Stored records
============================================================
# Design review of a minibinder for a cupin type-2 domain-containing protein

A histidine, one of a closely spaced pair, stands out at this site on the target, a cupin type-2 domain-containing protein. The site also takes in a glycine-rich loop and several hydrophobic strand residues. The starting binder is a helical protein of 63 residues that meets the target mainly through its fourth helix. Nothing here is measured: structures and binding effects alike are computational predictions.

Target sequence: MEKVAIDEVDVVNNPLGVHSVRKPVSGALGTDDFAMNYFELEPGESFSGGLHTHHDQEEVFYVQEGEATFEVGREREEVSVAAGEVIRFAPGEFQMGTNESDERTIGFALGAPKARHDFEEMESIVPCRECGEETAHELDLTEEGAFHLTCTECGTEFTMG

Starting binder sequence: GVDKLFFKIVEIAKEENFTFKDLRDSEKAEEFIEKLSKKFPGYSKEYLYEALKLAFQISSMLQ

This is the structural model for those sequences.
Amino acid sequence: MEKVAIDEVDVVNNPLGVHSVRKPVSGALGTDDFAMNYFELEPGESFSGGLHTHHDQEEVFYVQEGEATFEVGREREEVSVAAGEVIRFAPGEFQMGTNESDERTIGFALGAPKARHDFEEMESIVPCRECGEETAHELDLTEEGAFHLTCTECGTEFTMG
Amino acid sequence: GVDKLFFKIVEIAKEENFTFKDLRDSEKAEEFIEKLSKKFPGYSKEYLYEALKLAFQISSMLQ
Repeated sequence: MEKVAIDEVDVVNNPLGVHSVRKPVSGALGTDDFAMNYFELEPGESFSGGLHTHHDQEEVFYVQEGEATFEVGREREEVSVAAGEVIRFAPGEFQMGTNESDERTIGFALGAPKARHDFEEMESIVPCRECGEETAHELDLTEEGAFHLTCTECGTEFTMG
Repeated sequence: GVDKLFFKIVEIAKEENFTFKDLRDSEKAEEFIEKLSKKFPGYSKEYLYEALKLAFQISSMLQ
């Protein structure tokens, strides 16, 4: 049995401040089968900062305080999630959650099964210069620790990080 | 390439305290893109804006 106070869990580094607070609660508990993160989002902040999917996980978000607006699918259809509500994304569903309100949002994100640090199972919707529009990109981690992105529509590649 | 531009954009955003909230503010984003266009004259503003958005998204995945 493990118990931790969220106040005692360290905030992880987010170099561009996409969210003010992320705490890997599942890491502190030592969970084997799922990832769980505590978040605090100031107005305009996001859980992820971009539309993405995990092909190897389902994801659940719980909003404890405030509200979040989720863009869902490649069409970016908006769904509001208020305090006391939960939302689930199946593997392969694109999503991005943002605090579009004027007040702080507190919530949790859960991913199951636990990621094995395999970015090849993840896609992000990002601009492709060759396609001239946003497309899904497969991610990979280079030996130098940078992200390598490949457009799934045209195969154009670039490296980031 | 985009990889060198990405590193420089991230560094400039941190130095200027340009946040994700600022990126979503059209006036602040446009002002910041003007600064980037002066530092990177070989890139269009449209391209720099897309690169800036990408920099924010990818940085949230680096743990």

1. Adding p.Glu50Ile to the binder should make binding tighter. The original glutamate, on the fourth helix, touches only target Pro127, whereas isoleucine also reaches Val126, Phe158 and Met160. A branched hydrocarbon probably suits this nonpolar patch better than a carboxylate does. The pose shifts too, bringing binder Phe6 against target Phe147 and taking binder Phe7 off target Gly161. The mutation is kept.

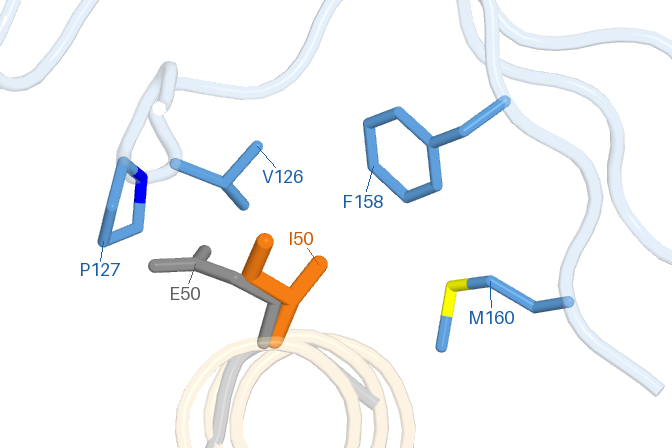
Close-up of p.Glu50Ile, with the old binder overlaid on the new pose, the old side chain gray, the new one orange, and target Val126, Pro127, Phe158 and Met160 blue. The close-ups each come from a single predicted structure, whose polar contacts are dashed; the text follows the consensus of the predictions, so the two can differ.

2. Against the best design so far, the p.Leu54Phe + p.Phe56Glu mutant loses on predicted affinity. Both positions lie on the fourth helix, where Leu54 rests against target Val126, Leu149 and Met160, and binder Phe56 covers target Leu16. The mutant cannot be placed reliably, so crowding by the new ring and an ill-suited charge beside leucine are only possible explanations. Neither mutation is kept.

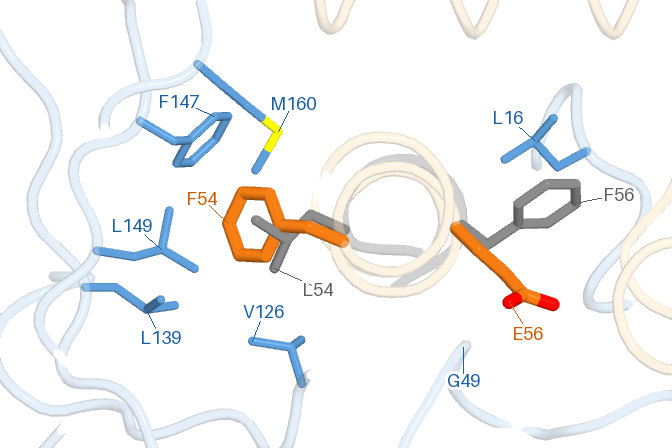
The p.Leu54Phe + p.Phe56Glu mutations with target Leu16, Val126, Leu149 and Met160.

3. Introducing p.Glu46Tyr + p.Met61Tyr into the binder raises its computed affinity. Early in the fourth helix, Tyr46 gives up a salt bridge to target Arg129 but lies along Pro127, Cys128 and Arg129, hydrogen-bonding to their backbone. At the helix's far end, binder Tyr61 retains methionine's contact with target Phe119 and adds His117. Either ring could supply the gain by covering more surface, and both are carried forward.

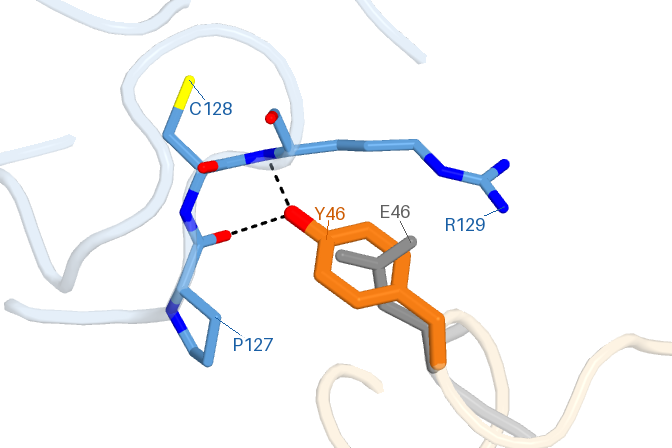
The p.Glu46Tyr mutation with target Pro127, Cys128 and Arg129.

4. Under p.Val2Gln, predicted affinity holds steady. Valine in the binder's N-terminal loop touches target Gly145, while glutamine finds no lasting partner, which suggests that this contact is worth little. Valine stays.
============================================================
WHAT YOU SHOULD DO —
Please return every line of the records that contains the word "acid".

RESULT FOR THIS TASK —
Amino acid sequence: MEKVAIDEVDVVNNPLGVHSVRKPVSGALGTDDFAMNYFELEPGESFSGGLHTHHDQEEVFYVQEGEATFEVGREREEVSVAAGEVIRFAPGEFQMGTNESDERTIGFALGAPKARHDFEEMESIVPCRECGEETAHELDLTEEGAFHLTCTECGTEFTMG
Amino acid sequence: GVDKLFFKIVEIAKEENFTFKDLRDSEKAEEFIEKLSKKFPGYSKEYLYEALKLAFQISSMLQ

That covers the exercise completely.